At eighteen years old, I truly felt like I had beat brain cancer and its side effects. I graduated high school with a 4.0 GPA, top 3% of my class. I raised over $10,000 for brain cancer research through Head for the Cure. I got into my dream college, SMU, and secured two internships within the first two months of being on campus. All seemed good, until the limp started coming back. I fell out of my chair twice, stumbled into a tree. I started missing classes for headaches. I nearly passed out walking to class. That same year, I found out my brain tumor was growing back, and a brain cyst had developed in the cavity. I had brain surgery to insert an Ommaya reservoir to manually drain the cyst and did thirty rounds of proton therapy in the spring. The emotions came flooding back; I had hit a new low.
At nineteen years old, I gave myself time to process the recurrence: having to make the decision on which treatment option would cause the least amount of side effects in thirty years, coping with new side effects like memory loss and lowered processing speeds, jealousy towards those who have a normal childhood and college experience. By grieving, I allowed myself to look forward, with an added drive to find a cure for brain cancer through Head for the Cure. Yet again, all seemed good, until the limp came back. I could no longer hold a pencil. I had excruciating neck and shoulder pain, crying myself to sleep nearly every night.

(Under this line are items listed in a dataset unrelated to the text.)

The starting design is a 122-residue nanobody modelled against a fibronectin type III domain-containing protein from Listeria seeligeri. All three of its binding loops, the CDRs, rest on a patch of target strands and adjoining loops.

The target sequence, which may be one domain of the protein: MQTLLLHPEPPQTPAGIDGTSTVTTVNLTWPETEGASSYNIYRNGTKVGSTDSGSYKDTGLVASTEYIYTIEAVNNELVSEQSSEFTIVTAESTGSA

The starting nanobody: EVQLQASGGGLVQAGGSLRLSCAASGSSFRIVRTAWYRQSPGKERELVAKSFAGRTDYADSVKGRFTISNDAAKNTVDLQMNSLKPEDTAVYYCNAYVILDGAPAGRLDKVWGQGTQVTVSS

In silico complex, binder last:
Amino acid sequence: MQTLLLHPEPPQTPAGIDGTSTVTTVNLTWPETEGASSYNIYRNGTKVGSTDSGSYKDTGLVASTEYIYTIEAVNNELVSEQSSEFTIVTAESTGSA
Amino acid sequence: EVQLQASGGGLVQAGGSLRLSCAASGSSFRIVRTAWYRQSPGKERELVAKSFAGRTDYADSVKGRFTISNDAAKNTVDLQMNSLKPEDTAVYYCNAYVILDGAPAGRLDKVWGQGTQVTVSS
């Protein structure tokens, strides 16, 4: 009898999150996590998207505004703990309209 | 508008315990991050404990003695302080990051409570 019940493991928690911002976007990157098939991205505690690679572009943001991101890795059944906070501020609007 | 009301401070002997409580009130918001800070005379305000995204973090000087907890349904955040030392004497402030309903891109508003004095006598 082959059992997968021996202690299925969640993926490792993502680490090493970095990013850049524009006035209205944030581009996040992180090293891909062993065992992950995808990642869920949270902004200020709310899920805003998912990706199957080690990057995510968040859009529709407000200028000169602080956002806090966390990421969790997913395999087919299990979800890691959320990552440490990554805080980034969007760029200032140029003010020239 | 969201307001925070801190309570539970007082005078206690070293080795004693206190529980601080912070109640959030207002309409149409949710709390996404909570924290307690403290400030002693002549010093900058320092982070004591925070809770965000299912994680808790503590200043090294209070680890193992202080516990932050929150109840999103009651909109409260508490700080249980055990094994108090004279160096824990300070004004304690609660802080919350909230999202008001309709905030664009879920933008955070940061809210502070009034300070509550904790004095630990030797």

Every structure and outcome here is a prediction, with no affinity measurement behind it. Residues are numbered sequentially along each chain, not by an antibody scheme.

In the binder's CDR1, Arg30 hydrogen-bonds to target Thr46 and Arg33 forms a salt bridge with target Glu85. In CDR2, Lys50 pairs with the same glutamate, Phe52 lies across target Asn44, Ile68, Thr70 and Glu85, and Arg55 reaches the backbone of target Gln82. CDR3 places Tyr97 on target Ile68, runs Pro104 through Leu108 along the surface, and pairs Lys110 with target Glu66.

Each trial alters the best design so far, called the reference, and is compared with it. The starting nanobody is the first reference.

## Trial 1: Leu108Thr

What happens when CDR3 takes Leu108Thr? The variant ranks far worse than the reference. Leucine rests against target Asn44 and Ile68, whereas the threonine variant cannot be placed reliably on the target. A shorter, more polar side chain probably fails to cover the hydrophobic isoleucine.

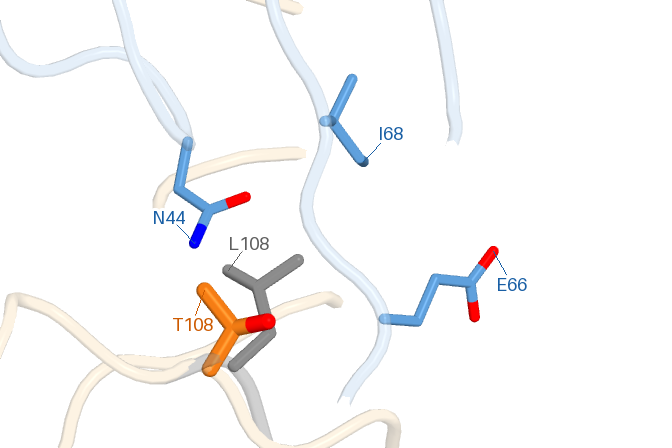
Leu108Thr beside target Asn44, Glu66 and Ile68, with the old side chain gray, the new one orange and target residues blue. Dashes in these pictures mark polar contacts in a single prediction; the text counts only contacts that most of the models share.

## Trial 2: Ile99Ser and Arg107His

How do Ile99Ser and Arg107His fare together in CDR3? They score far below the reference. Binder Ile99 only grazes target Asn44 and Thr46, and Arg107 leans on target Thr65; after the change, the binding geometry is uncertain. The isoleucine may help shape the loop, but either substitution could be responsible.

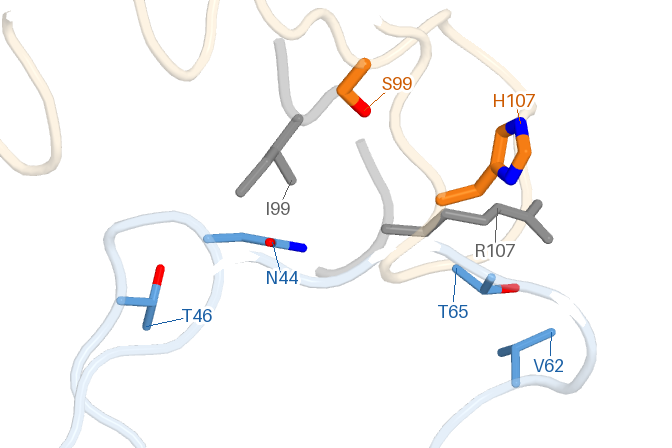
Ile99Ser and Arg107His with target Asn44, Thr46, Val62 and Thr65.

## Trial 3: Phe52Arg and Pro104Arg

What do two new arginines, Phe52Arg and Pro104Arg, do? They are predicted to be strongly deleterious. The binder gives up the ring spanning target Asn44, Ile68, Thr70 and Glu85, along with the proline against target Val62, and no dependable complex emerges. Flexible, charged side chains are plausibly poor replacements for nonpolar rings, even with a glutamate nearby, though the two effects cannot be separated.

At nineteen years old, I found out the brain cyst was growing back. The Ommaya reservoir we had previously inserted did not work when trying to drain the cyst, and I needed another surgery. After the surgery and cyst drain, I could feel my arm and leg again, and I had so much more energy; I was back to my normal self. And then the symptoms started up and the cyst filled back up a month later, and then again a month later, and then again a month later…
I am twenty years old now. I had the most recent cyst drain five days ago, with over 150ml of cystic fluid drained out of my brain to date. The cyst fills to the size of a golf ball within two weeks and starts causing side effects like complete loss of feeling in my right side, daily morning headaches, and fatigue within five days. The doctors do not know when or if this will stop filling, or if the side effects are fully reversible.
For as long as I can remember, I have woken up with daily morning headaches. For the foreseeable future, I will wake up with daily morning headaches. Brain cancer robbed me of my childhood. Instead of being caught up in teenage drama, I was caught up in wondering if I was going to be alive in a month or what life would be like if every day was not an uphill battle.
No kid should have to go through what I went and am still going through. Kids deserve to be kids, and that’s why Childhood Cancer Awareness Month means so much to me. Because although reading stories like mine will not prevent 13 kids in the US from being diagnosed with brain cancer tomorrow, it will open an eye to the dire need of finding a cure. It will raise awareness to not be dismissive of symptoms, and to keep advocating for yourself and your child: if we had believed my headaches were just from allergies or that they would go away over time, who knows if I would be sharing my story with you today.
I am forever grateful for the doctors who listened, for my mom for being my advocate, and for Head for the Cure for giving me a voice when brain cancer tried to strip me away of one. Together, we will find a cure.